どうやら、警察署は新台入替に伴う検査で、店舗に足を運ぶのが苦痛らしい。


先日、某地域の総会で毎月の新台入替の検査がこんだけありますよ的な話があったようです。その時は、どうこうしろとは言わなかったようですが、真意は「苦痛」なんでしょう。


ご存じのように新台入替の際は、管轄する所轄の生活安全課に入替書類(いわゆる変更承認申請書)を持参し、その後、検査日には担当の方がホールへ赴き、各都道府県の公安委員会からの承認を受けて、無事新装開店を迎えることができます。


しかしこの検査日。地域によってまちまちです。東京などは一切こなかった気がしますし、また、検査に来る場合であっても、遊技台の角台と反対側の角台の基盤の番号だけを見る場合や、1台1台丁寧に、枠番号・セル番号・基盤番号・AMマークとじっくりと時間をかけて見る場合もあります。また、1分間の試射(おおよそ1分間で100発の打出しをしているか)を見る場合もあります。
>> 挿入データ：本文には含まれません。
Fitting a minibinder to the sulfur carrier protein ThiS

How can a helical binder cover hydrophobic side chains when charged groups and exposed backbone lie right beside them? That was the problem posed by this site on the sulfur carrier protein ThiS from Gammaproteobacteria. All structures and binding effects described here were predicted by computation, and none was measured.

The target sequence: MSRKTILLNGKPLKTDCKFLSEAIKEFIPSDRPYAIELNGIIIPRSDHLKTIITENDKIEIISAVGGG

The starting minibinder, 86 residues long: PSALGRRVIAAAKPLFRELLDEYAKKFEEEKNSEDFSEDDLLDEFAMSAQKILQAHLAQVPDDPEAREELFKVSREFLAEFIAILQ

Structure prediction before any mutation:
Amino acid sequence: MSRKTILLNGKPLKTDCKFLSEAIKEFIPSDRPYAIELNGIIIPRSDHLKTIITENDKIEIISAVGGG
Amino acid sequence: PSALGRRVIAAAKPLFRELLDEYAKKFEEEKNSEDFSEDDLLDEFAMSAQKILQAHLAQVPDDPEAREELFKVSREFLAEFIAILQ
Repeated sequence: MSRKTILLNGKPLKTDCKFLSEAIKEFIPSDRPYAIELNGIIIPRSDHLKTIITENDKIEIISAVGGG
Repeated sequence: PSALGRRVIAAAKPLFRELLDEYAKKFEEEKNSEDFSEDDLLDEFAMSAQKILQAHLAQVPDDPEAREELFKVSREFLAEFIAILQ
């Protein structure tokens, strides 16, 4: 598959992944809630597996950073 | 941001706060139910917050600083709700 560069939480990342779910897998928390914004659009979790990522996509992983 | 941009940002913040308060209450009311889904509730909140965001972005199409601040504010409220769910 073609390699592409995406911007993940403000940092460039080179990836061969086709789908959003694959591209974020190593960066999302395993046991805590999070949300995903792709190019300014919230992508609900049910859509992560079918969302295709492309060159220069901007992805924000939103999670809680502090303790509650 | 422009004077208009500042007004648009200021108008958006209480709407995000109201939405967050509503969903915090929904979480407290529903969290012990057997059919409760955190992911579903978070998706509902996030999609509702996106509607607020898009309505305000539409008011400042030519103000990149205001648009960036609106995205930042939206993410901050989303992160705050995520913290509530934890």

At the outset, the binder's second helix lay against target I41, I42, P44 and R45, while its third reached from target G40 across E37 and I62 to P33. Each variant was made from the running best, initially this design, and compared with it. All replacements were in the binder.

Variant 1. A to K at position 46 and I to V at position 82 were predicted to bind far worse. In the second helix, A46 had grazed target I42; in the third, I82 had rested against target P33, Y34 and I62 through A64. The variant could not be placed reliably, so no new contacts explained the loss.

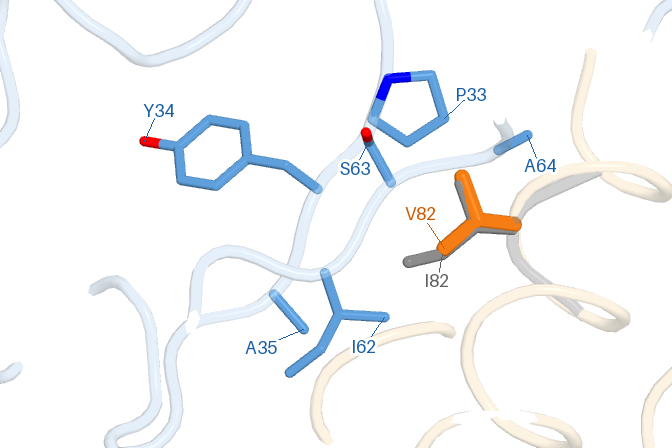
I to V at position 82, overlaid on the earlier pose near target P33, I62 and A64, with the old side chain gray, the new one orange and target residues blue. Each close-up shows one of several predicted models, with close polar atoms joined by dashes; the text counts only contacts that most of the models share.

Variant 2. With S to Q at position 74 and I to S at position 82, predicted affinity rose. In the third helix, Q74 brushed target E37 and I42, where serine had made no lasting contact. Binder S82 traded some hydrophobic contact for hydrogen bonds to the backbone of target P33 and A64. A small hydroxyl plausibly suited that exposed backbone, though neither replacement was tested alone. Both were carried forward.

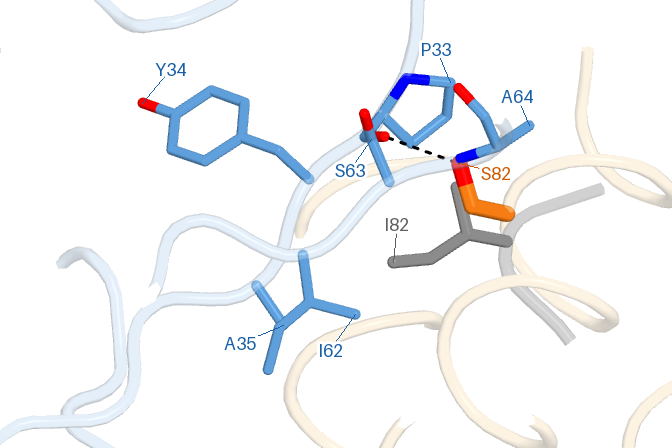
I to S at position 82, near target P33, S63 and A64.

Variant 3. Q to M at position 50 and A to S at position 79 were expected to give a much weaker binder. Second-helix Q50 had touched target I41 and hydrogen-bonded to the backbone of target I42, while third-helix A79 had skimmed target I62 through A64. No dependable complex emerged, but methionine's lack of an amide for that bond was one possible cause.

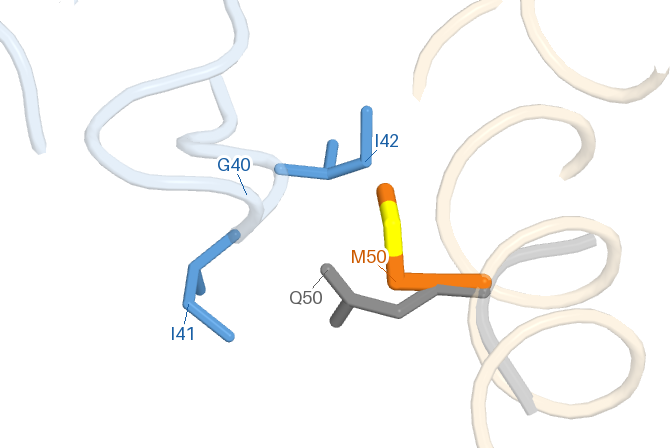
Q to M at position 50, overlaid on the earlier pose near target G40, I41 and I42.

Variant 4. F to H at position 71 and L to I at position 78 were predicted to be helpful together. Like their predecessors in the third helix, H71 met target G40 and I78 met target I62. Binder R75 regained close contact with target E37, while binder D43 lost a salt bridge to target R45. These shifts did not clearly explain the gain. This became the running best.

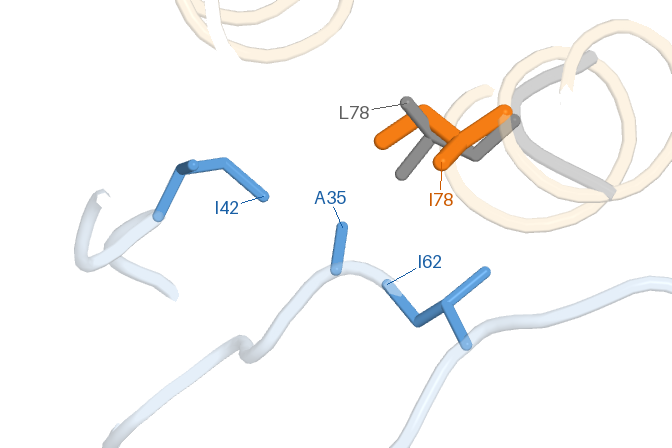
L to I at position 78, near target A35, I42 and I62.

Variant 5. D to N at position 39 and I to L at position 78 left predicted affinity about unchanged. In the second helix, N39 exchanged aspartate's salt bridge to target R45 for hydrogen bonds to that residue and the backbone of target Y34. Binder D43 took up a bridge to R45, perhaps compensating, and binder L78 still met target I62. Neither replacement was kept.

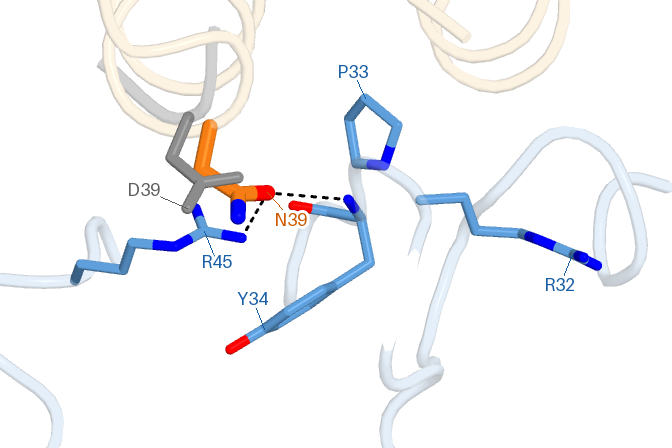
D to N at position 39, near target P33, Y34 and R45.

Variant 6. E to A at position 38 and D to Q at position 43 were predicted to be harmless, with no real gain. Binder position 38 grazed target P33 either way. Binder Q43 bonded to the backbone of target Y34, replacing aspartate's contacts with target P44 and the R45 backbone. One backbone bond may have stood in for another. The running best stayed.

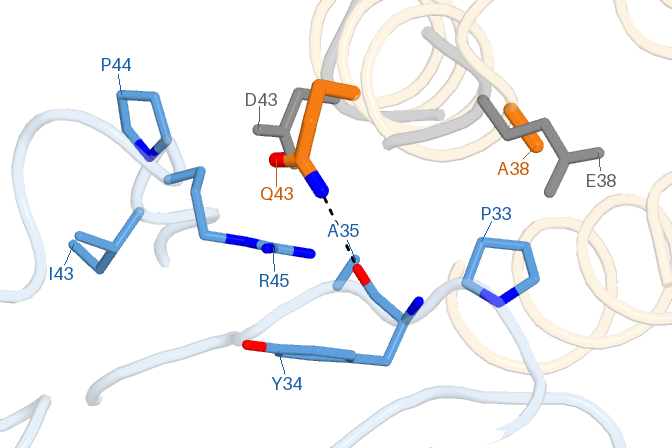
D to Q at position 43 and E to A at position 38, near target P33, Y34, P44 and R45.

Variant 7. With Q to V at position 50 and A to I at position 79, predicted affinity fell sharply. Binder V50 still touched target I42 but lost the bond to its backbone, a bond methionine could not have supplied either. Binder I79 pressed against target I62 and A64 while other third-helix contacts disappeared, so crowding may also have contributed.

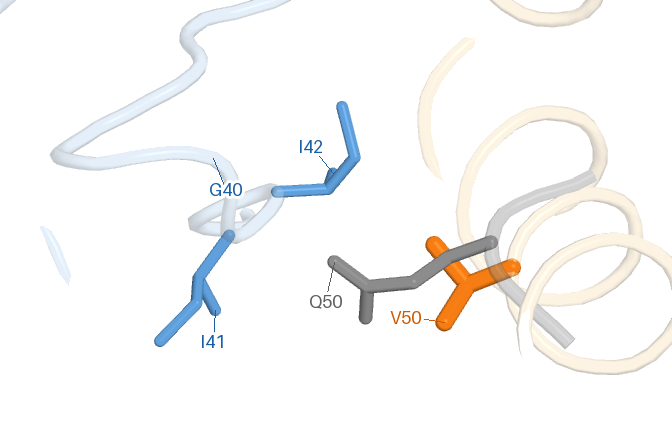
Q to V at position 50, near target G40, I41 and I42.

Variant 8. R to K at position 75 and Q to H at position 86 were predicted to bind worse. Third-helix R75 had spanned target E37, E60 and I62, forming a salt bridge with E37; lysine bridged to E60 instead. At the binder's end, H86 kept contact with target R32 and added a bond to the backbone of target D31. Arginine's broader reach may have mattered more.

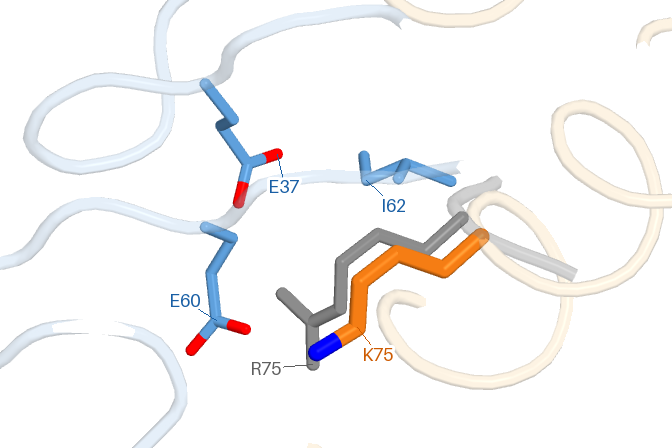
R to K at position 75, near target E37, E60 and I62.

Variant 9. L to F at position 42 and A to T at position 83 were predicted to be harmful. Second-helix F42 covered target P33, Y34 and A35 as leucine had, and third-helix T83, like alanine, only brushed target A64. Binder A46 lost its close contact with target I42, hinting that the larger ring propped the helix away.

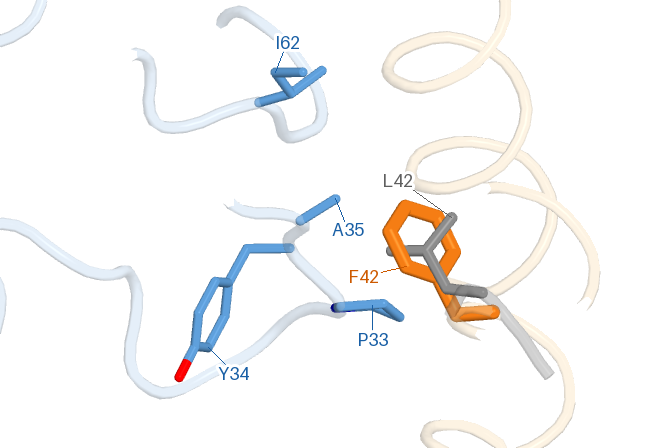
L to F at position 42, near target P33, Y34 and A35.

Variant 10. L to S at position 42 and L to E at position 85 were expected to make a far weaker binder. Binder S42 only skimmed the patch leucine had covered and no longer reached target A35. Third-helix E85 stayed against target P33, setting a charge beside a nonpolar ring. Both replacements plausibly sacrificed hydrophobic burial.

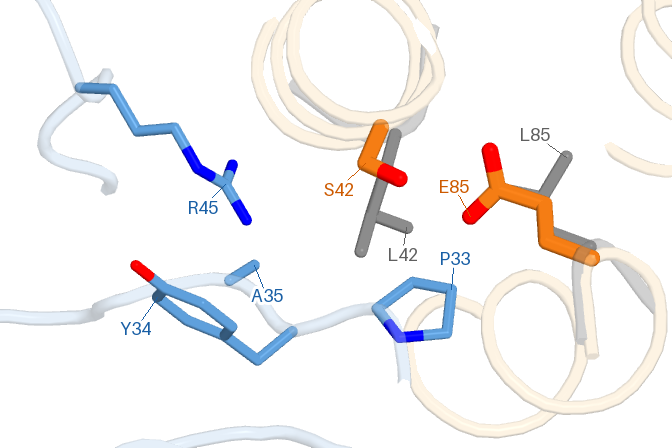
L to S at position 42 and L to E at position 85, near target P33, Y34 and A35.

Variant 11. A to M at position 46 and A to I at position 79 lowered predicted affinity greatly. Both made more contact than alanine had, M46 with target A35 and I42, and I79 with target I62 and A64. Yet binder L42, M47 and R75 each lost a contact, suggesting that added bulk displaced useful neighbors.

約10年ほど前であれば、新台入替といえば3ヶ月に1度や半年に1度の大幅な入替が主流でした。それであれば、年のうちに十数回で済んでいたため、生活安全課の担当官が日常業務の片手間に検査に行くことも十分に可能だったと思います。しかし現在では入替のサイクルが早まり、可能であれば毎週でも新台入替を行いたいホールがたくさんあります。東京や大阪などのいわるる都市部では、人口も多くまたホールの件数も多いため、ぱちんこ店の入替検査に時間を多く費やすことになってしまっていると思います。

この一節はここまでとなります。